■ Data for this task ■
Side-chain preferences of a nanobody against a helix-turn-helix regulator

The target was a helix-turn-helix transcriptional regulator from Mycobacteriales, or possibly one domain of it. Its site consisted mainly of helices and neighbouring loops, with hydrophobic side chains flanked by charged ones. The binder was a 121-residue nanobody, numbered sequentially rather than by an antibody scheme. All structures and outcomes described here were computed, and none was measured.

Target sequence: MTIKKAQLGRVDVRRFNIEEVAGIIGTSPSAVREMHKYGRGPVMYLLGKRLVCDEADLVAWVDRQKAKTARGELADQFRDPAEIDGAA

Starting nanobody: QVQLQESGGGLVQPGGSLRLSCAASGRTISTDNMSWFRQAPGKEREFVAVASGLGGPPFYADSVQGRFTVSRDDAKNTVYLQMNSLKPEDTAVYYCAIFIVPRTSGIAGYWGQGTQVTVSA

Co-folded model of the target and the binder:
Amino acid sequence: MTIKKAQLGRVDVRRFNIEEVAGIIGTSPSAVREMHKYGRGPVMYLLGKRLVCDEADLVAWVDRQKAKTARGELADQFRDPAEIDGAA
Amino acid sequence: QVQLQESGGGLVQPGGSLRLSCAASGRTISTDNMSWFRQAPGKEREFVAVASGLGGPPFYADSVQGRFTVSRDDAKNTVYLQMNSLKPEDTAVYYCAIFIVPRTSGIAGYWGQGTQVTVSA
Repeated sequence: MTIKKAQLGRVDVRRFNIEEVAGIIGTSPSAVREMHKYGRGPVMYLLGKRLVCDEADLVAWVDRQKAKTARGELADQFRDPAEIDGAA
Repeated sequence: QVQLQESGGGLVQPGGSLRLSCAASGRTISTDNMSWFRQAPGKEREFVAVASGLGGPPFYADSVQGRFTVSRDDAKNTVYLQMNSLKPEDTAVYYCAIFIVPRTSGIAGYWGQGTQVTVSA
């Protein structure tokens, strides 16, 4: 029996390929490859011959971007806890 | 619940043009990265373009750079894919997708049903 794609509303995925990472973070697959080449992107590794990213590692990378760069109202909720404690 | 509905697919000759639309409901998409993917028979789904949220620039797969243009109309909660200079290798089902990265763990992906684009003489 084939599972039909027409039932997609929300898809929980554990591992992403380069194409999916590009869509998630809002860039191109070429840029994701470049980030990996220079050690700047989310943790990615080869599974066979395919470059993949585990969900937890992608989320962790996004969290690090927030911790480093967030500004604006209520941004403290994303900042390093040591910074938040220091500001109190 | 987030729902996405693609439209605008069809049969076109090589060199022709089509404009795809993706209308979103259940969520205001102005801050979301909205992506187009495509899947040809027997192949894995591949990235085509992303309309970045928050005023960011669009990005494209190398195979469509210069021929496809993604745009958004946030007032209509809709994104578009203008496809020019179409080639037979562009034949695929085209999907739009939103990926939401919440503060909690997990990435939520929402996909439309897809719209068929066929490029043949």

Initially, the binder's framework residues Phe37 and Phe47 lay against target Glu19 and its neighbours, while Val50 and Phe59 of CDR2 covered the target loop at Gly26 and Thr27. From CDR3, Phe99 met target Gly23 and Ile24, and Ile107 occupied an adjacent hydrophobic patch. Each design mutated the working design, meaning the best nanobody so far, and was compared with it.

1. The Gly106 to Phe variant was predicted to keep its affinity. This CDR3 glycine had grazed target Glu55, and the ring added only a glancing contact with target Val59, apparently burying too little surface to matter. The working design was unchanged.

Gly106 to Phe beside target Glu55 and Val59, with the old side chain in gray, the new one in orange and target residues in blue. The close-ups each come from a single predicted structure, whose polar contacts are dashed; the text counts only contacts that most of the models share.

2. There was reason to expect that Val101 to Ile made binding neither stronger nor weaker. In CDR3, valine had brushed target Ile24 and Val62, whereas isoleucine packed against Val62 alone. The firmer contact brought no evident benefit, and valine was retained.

■ Work item ■
Filter the listing above down to the lines that contain the word "only".

■ Expected answer ■
1. The Gly106 to Phe variant was predicted to keep its affinity. This CDR3 glycine had grazed target Glu55, and the ring added only a glancing contact with target Val59, apparently burying too little surface to matter. The working design was unchanged.
Gly106 to Phe beside target Glu55 and Val59, with the old side chain in gray, the new one in orange and target residues in blue. The close-ups each come from a single predicted structure, whose polar contacts are dashed; the text counts only contacts that most of the models share.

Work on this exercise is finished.